Il est aussi notable que la Suède en soit au même stade que la France en matière de “co-construction” : au début du gué.

“Nous avons le partenariat avec Vinnova, ce qui nous a légitimé”, a indiqué une des membres de l’équipe, soulignant toutefois que certains interlocuteurs sont encore réticents face à ce “buzzword” de l’innovation radicale. Et tant que ces procédés ne seront que testés, en mode “prototype”, il sera effectivement difficile, en Suède comme en France, de mesurer s’ils reconfigurent bien en profondeur la façon de construire des services et des politiques publics.

Il est intéressant aussi de relever que, dans la démarche suédoise, l’un des enjeux consiste à rendre désirable le secteur public, à l’image, en France, de la semaine de l’innovation publique de novembre dernier : “montrer que le public peut être une force motrice”.
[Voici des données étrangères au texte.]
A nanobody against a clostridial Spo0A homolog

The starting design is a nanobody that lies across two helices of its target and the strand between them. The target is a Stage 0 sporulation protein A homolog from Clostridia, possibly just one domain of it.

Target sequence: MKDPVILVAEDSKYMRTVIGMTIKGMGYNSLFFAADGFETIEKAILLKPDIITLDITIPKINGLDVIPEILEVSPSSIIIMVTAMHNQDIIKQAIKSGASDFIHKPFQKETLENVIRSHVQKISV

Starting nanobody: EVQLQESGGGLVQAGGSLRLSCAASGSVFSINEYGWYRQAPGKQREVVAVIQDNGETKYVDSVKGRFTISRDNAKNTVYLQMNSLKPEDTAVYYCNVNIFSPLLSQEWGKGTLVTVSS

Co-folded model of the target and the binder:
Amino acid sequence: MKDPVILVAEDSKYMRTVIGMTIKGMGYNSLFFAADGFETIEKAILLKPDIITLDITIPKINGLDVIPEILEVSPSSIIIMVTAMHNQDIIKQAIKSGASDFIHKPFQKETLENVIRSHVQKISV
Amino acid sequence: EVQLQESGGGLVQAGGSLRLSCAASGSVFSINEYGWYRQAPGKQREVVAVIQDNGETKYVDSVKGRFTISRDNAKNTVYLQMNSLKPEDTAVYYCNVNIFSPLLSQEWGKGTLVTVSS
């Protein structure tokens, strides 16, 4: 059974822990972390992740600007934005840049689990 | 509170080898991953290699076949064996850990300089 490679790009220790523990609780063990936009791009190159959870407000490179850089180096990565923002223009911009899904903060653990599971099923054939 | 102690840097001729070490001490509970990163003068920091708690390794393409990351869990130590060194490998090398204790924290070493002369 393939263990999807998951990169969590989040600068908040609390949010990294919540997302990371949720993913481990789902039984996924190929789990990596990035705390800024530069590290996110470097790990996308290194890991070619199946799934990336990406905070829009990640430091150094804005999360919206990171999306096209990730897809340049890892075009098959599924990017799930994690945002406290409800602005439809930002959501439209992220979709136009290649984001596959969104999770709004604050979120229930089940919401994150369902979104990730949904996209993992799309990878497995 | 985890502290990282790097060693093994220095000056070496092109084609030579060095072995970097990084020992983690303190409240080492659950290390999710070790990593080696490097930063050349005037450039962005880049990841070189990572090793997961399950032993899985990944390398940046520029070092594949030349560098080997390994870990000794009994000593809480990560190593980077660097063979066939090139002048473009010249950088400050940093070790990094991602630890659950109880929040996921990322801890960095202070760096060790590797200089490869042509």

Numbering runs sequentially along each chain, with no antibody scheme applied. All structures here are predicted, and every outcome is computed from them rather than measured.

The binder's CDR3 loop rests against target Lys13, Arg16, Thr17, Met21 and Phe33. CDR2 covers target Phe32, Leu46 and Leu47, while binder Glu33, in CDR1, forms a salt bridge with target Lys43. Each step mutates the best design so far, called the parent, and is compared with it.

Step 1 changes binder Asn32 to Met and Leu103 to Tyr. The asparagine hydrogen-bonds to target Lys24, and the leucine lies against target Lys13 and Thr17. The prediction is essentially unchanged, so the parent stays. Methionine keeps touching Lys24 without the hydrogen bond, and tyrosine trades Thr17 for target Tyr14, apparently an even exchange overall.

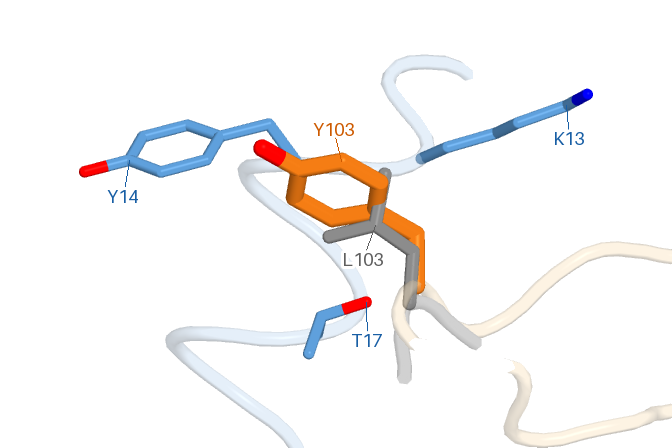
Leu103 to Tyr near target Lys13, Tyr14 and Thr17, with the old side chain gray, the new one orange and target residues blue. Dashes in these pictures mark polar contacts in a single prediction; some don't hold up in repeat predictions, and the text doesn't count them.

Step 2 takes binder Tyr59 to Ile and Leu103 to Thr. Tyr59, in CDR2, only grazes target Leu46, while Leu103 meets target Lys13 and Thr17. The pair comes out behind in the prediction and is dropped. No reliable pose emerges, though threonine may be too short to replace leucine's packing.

En revanche, le mot “numérique “ n’a jamais été prononcé lors de la présentation, alors qu’en France, il s’agit d’un pilier de la stratégie de modernisation de l’action publique.”Le numérique n’est pas absent, surtout dans le système de soins, a nuancé une intervenante, mais ce n’est pas le sujet principal.”

Contact

Anna Lindström, project manager

+46 8 452 79 20

anna.lindstrom@skl.se

Josefina Fogelin, coordinator

8 452 76 77

josefina.fogelin@skl.se

Esther, senior virtuelle pour services publics concrets

La petite ville suédoise de Jonkoping est reconnue pour ses soins pour les personnes âgées, comme en témoigne ce classement des “dix villes les plus saines” effectué par CNN, grâce à son programme “Qu’est-ce qui est bon pour Esther ?” Esther n’existe pas, c’est une sorte d’idéal-type de la personne âgée suédoise, qui permet à l’administration locale de mieux concevoir ses services : si c’est bon pour Esther, alors cela doit convenir aux personnes âgées cibles, en chair et en os. Le concept a essaimé dans d’autres villes de Suède, où l’on trouve des imaginaires Kersti, Helga, Nisse, Linnea… qui améliorent des vies bien concrètes.